Riusciremo a farlo prima di Natale? In realtà non ci vuole poi molto: basterebbe cambiare un trasformatore che è in corto-circuito. Ma nel frattempo sono finiti tutti i soldi, e perciò per riuscire ad accendere la lampadina temo ci vorrà ancora del tempo e l’aiuto di tanti amici. Mio zio Danilo che di questo progetto è lo «zio onorario», dice che i progetti sono come gli scorpioni: hanno il veleno nella coda. Lo trovo un paragone molto africano, però a me ex-maratoneta e testa dura anche per quello, piace invece pensare che un progetto è come una maratona, gli ultimi chilometri sono i più difficili, il passo si fa pesante, ansimi, ti si appanna la vista. Ma anche se non ce la fai proprio più, sicuramente non ti puoi ritirare negli ultimi chilometri.
Proprio per questo, non solo non mi scoraggio, non è nel mio carattere. E soprattutto non posso scoraggiarmi per un problema di soldi: cosa sono i soldi di fronte alla tragedia di un bambino che muore? Solo che poi mi chiedo anche perchè si debbano spendere quindici anni e tanti soldi per realizzare il sogno che è anche diritto, quello di avere luce ed acqua in un ospedale.
Per farvi capire come mai c’è voluto tanto tempo e in quel troppo tempo siamo rimasti troppe volte senza soldi, voglio raccontarvene la storia.
Era il 1994 quando l’abbé Luhango aveva tanto insistito per portare suor Teresa e me alle cascate del fiume Mvula, dove lui già allora sognava di installare una turbina o almeno un mulino ad acqua. Anzi lo sognava da tempo, se è vero che tutti i visitatori li portava a vedere quella cascata. «Masa yo ke ngolo!», avevamo commentato. Significa che l’acqua viene giù con forza e fa un bel rumore, il che è un po’ romantico. Significa anche che da profani non avevamo capito nulla di cosa vuol dire «portata d’acqua» e «salto» e soprattutto che ci eravamo infilati in quella folle avventura. Quella visita «turistica», in realtà, era un viaggio di sola andata. Come sa bene mio zio Danilo, che coinvolsi sin da quella prima volta. Grazie alla sua testardaggine a quella cascata ci sarei tornata ancora molte volte.

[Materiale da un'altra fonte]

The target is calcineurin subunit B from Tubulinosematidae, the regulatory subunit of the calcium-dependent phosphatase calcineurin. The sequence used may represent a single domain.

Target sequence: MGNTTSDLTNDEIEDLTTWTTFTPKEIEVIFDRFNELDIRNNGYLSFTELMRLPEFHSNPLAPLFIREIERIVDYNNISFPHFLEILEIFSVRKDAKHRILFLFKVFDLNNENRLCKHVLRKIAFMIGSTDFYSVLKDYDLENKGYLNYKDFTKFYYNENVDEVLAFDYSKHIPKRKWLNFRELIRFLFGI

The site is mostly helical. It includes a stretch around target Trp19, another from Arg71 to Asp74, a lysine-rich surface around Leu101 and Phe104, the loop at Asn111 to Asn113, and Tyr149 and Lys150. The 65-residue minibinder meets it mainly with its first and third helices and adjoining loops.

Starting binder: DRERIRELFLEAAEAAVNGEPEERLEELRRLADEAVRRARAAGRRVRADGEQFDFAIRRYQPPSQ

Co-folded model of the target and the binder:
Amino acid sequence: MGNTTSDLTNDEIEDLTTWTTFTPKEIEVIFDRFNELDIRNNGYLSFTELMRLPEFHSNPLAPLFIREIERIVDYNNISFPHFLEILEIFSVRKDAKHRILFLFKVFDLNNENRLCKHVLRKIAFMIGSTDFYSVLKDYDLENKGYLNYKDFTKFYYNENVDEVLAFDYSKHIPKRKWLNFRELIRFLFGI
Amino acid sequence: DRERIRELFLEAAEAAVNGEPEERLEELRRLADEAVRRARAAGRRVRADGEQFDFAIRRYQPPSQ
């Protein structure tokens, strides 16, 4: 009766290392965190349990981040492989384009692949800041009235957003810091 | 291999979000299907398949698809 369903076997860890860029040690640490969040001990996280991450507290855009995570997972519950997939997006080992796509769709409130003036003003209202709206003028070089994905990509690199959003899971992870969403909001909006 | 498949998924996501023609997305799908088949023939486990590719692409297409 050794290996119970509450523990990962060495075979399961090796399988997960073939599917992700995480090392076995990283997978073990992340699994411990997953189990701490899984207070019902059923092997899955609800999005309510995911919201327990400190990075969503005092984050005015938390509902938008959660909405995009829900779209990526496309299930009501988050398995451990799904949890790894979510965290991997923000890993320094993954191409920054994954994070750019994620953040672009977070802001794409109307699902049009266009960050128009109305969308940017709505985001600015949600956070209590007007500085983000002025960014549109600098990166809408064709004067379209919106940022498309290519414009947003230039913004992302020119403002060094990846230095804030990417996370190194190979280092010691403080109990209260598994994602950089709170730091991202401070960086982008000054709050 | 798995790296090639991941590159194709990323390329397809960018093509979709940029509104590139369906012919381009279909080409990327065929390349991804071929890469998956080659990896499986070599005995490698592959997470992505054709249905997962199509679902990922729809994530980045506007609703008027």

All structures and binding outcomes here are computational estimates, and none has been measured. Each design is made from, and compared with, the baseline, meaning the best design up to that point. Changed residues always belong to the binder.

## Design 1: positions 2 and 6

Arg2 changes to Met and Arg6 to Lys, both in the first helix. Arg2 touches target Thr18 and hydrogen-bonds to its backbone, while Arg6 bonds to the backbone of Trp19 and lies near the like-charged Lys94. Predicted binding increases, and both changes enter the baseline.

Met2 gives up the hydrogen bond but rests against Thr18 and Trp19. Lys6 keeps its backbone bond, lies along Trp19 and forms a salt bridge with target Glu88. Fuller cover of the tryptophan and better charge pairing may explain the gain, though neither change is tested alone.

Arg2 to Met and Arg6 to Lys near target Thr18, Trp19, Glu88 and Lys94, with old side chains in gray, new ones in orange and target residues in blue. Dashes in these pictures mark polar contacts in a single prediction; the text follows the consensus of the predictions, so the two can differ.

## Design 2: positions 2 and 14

Le prime volte fu con Gianna, infermiera lei, medico io, due incompetenti armate di barometri, termometri, manometri, altimetri ed altre diavolerie… Poi con i vari Mario, Paolo, Pietro, ancora Mario, tutti elettrotecnici ultrasessantenni che si sono lasciati coinvolgere nel progetto con l’entusiasmo di adolescenti. E ovviamente zio Danilo, il più entusiasta di tutti, che di anni nel frattempo ne avrebbe compiuti «solo» ottanta.
Alla fine la turbina l’abbiamo installata sul fiume Nzasi, un altro affluente dell’Inzia. Finalmente è arrivato Paolo che ha concretizzato il sogno trasformandolo in una diga di cemento. E da quel momento tutto era sembrato facile; solo Paolo si angosciava delle piccole incoerenze di progettazione, che un giorno ci sarebbero costate così care. Le spese hanno sforato un’altra volta il "budget" a causa delle "panne" non previste e che forse erano inevitabili. A volte con Mario ci diciamo, scherzando, che sulla centrale aleggiano i "bandoki", cioè gli spiriti maligni. A Natale dell’anno scorso si è aperta una crepa nella diga; sotto elezioni era la turbina che rifiutava di girare; adesso è in corto-circuito il trasformatore…
Io però non perdo la speranza. E continuo a sognare che a Natale accenderemo le lampadine. Non sull’albero, ma all’ospedale di Kimbau.